Le pays, via la route de la Grèce et de la Bulgarie, a connu l'une des plus fortes arrivées de migrants depuis le début 2015, selon Frontex, avec 50 000 détections de migrants irréguliers entre janvier et fin mai 2015, a comptabilisé l'agence, ce qui représente une hausse de 880% par rapport à la même période en 2014. Si les migrants venaient au départ principalement du Kosovo, ils arrivent désormais d'Afghanistan, d'Irak et de Syrie.
Lors d'un déplacement à Budapest, le commissaire a annoncé au ministre de l'Intérieur, Sándor Pintér, et au ministre des Affaires étrangères et du Commerce, Péter Szijjártó, que la Commission allait déployer des équipes 'hotspots' (le dispositif a été présenté en mai dans l'Agenda européen sur les migrations) pour aider le pays à traiter les demandes d'asile et à renvoyer vers leur pays les migrants qui ne seraient pas susceptibles d'obtenir la protection.
Comme le veut le concept de 'hotspot' qui devrait aussi être déployé en Italie et en Grèce, des membres d'Europol, d'EASO et de Frontex viendront sur place aider les autorités hongroises à enregistrer les migrants, prendre leurs empreintes et les interviewer pour s'assurer qu'il ne s'agit pas de demandes d'asile abusives, détaille la Commission. Celle-ci va également apporter une aide supplémentaire de 8 millions d'euros au pays et a activé le mécanisme européen de protection civile pour offrir des solutions d'abri temporaire (des tentes) aux réfugiés.

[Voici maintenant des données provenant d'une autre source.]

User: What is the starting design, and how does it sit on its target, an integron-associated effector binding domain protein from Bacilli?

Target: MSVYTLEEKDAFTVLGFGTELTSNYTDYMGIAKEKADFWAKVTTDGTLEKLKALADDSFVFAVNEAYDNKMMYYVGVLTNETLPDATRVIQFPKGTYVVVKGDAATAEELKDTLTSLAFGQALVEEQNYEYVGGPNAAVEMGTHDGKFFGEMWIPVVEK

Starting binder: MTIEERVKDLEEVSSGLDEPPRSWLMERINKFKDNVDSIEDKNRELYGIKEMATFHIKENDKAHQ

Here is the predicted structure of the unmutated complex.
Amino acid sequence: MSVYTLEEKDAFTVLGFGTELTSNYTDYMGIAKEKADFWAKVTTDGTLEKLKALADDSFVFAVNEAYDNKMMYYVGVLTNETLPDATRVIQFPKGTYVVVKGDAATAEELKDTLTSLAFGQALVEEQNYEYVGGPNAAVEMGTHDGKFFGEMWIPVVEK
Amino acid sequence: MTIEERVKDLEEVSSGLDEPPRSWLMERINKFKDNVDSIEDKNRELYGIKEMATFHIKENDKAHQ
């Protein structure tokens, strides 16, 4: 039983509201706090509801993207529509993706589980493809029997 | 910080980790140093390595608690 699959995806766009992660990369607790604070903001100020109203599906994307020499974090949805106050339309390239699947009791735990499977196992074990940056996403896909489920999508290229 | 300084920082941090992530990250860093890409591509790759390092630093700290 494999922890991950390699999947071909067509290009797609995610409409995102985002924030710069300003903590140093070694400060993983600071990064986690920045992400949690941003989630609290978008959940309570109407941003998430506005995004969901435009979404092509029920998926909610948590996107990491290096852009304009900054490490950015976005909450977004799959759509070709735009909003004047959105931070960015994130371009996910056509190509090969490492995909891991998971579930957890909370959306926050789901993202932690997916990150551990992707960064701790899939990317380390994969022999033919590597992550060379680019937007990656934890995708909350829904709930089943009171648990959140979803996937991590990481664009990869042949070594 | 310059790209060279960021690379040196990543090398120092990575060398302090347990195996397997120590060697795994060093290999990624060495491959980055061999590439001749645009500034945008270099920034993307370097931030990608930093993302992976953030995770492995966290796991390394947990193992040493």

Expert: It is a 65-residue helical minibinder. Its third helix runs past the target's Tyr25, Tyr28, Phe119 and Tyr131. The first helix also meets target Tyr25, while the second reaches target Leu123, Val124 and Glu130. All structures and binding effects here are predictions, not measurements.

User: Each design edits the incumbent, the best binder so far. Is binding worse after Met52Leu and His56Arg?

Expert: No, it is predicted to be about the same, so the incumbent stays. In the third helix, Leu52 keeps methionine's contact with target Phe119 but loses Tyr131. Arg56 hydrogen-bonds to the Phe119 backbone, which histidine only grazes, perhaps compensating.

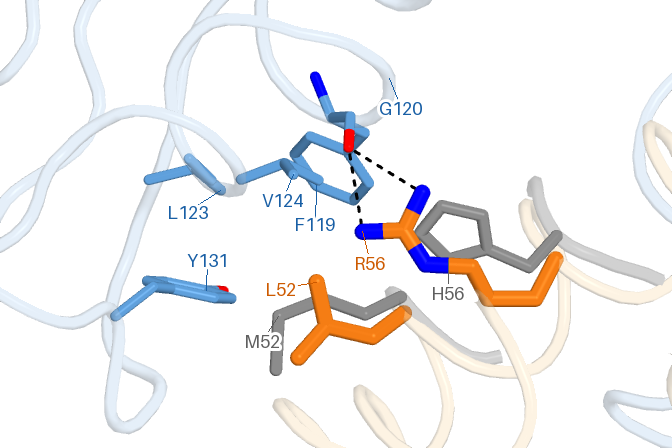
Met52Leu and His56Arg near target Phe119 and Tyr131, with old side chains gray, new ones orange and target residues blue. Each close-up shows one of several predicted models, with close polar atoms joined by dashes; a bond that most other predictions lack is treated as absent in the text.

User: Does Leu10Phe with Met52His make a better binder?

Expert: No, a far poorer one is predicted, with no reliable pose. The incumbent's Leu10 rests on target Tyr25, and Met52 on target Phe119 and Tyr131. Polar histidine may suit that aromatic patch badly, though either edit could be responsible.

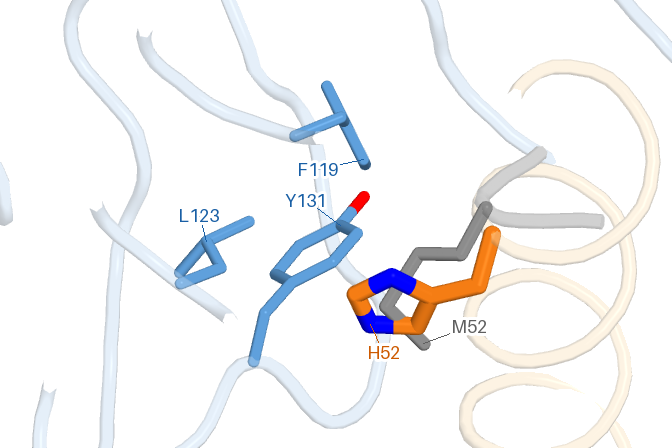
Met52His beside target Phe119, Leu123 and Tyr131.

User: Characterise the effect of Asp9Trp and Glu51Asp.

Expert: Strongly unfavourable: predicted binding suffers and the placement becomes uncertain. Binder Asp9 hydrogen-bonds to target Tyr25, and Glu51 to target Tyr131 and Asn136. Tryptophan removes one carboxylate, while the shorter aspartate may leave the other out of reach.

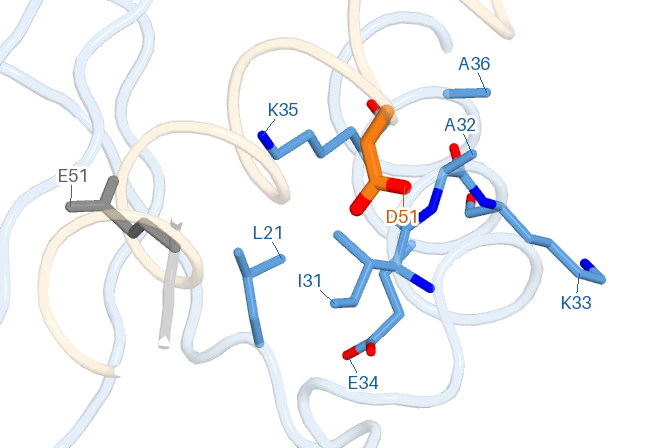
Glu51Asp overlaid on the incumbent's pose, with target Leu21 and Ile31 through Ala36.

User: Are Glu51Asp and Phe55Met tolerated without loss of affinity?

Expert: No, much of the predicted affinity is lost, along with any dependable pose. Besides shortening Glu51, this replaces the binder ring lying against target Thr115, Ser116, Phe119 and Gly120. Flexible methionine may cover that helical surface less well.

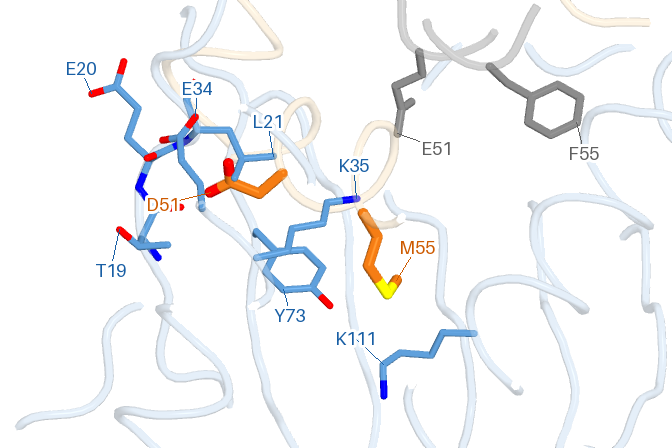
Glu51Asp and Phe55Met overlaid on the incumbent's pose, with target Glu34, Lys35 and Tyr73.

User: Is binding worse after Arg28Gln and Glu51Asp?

Concernant le mécanisme de 'répartition' de 40 000 demandeurs d'asile, approuvé dans ses principes la semaine dernière par les chefs d'État et de gouvernement européens, le commissaire européen a encore rappelé que la situation particulière de la Hongrie serait prise en compte. Selon certains observateurs, cela signifie que Budapest pourrait avoir le droit d'accueillir moins de migrants que les proportions que la Commission avait initialement affectées à la Hongrie. La Bulgarie devrait aussi disposer d'un statut particulier, comme l'ont suggéré les Vingt-huit dans leurs conclusions. (Solenn Paulic)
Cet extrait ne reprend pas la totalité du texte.